Lift heavy – you can now, you’ve been lifting for a while and you’re strong now – with short, fairly intense workouts 3-4 days a week. Incorporate SOME interval work, metabolic work, complexes and so on, and be sure to take occasional diet breaks and carbups so you don’t completely tank and wear yourself down. How to do Cardio if you MUST outlines this process quite nicely.
Healthy lean to ripped:
I’ve managed to get pretty ripped – 14% bodyfat, confirmed by DEXA – but the legs… ah, they’re my bugaboo.
My partner-in-crime Lisa has gotten herself down from post-baby-224 lbs to a healthy-lean 145, only in her case it’s the middle that hasn’t leaned out entirely.
This year we’re planning our attack together, and will document what we do and what it does for us along the way.
What I am most interested to see is what happens to our problem-areas, since they are so different.
The plan
Lisa and I both started our cuts this year with a protein sparing modified fast. Training on a PSMF is very limited, so to bring up our conditioning base and work capacity, we will lift four days a week with post-workout cardio and one-day-a-week hill repeats as per “Cardio if you MUST” – which shows how to integrate the lifting and the diet into this protocol.

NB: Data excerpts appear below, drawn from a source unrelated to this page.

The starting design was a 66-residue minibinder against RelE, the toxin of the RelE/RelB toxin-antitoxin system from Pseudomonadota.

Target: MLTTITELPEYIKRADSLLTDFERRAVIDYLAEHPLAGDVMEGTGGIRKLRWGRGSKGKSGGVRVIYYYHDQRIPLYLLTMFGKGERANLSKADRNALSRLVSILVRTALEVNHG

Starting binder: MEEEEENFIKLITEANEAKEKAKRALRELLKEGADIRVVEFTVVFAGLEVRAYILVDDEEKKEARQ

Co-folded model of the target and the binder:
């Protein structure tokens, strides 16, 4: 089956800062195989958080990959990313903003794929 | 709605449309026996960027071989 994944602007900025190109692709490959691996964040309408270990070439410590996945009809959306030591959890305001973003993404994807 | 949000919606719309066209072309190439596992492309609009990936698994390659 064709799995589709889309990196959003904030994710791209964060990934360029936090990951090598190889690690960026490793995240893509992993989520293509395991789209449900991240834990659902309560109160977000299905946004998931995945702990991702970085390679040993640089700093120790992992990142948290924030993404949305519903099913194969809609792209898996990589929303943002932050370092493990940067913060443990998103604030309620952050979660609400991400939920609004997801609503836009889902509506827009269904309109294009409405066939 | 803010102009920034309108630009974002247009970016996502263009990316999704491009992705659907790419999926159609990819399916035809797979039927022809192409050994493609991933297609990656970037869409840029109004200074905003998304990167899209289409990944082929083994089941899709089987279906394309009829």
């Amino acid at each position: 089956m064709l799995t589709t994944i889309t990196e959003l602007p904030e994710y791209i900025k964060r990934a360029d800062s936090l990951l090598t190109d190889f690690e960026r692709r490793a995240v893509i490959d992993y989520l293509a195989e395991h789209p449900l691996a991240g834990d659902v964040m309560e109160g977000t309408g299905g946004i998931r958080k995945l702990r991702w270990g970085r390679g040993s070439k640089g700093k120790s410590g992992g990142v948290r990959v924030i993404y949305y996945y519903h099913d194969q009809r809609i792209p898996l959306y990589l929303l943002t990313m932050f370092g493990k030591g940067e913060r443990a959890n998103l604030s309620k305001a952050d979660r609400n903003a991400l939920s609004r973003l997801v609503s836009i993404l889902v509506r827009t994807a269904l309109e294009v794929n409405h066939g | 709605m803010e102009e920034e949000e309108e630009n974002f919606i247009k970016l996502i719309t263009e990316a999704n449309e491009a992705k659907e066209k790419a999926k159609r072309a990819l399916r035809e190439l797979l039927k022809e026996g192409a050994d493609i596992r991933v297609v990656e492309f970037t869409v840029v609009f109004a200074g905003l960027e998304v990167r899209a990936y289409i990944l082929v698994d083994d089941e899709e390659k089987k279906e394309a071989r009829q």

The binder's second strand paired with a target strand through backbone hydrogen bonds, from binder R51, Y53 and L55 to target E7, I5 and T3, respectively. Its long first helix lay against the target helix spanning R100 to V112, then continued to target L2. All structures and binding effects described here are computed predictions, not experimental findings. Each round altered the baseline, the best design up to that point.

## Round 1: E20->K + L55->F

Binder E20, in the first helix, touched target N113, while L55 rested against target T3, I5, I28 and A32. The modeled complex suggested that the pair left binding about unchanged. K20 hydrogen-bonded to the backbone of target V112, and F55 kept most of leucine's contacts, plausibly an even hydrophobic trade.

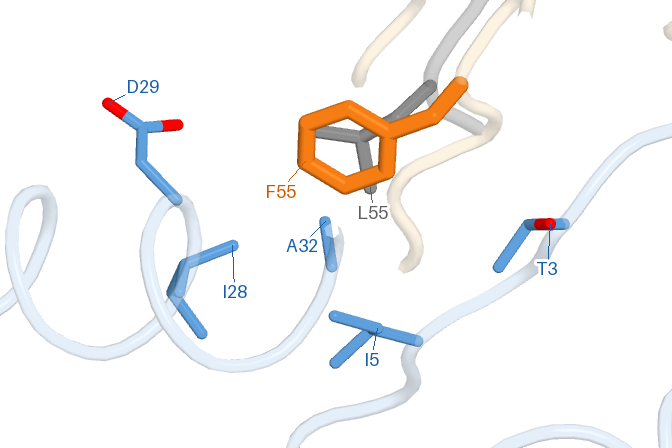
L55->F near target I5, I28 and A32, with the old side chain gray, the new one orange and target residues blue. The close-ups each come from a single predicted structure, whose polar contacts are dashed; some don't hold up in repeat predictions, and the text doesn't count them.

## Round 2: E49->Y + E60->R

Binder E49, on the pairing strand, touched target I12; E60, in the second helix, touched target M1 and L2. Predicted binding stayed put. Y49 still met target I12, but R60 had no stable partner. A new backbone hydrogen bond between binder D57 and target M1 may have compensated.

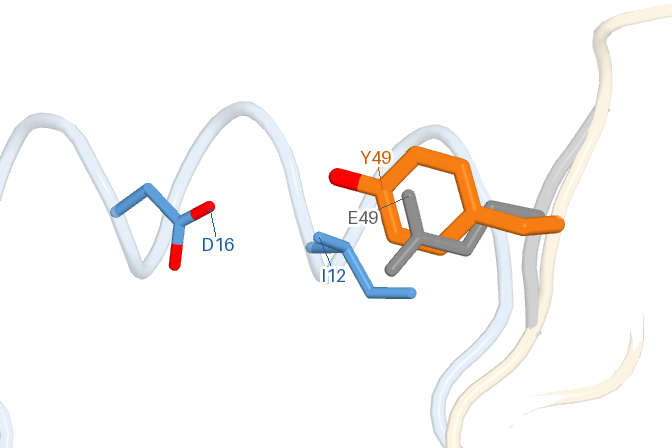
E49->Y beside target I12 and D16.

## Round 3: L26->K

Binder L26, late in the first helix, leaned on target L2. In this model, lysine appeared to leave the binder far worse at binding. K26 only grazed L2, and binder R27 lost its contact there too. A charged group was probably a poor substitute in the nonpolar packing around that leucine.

Diet will be at or just under maintenance for this phase – the plan is to stay fairly stong here while we get ready for Teh Journey to teh Land of Lean using UD2.0.
We are so ready for this!!!
Great stuff!
I’m learning (from you), that I have to continue to not think as I were still the fat guy I was five years ago. I still watch what I eat, yet now, 15 weeks away, I am taking all of your advice that you spent hours giving me to great use. I already see the differences, even though I hate the damn PSMF. Fact of the matter is, it works. I have dropped 6 lbs in about 3 days since starting it. I will get into the UD2 after my two PSMF cycles are run, and follow it all the way up to contest day.
Keep up the good writings!
Comment by juggernaut — March 2, 2009 @ 10:01 am
I’m so glad I’m able to help nice folks like you, juggernaut – you have come SO far – you deserve this.
RE UD2.0 after PSMF – maybe have a peek at the book, I think you might need to take a few week diet break at maintenance after the PSMF cycles before you hit UD2.0. I’ll summon Dane for comment.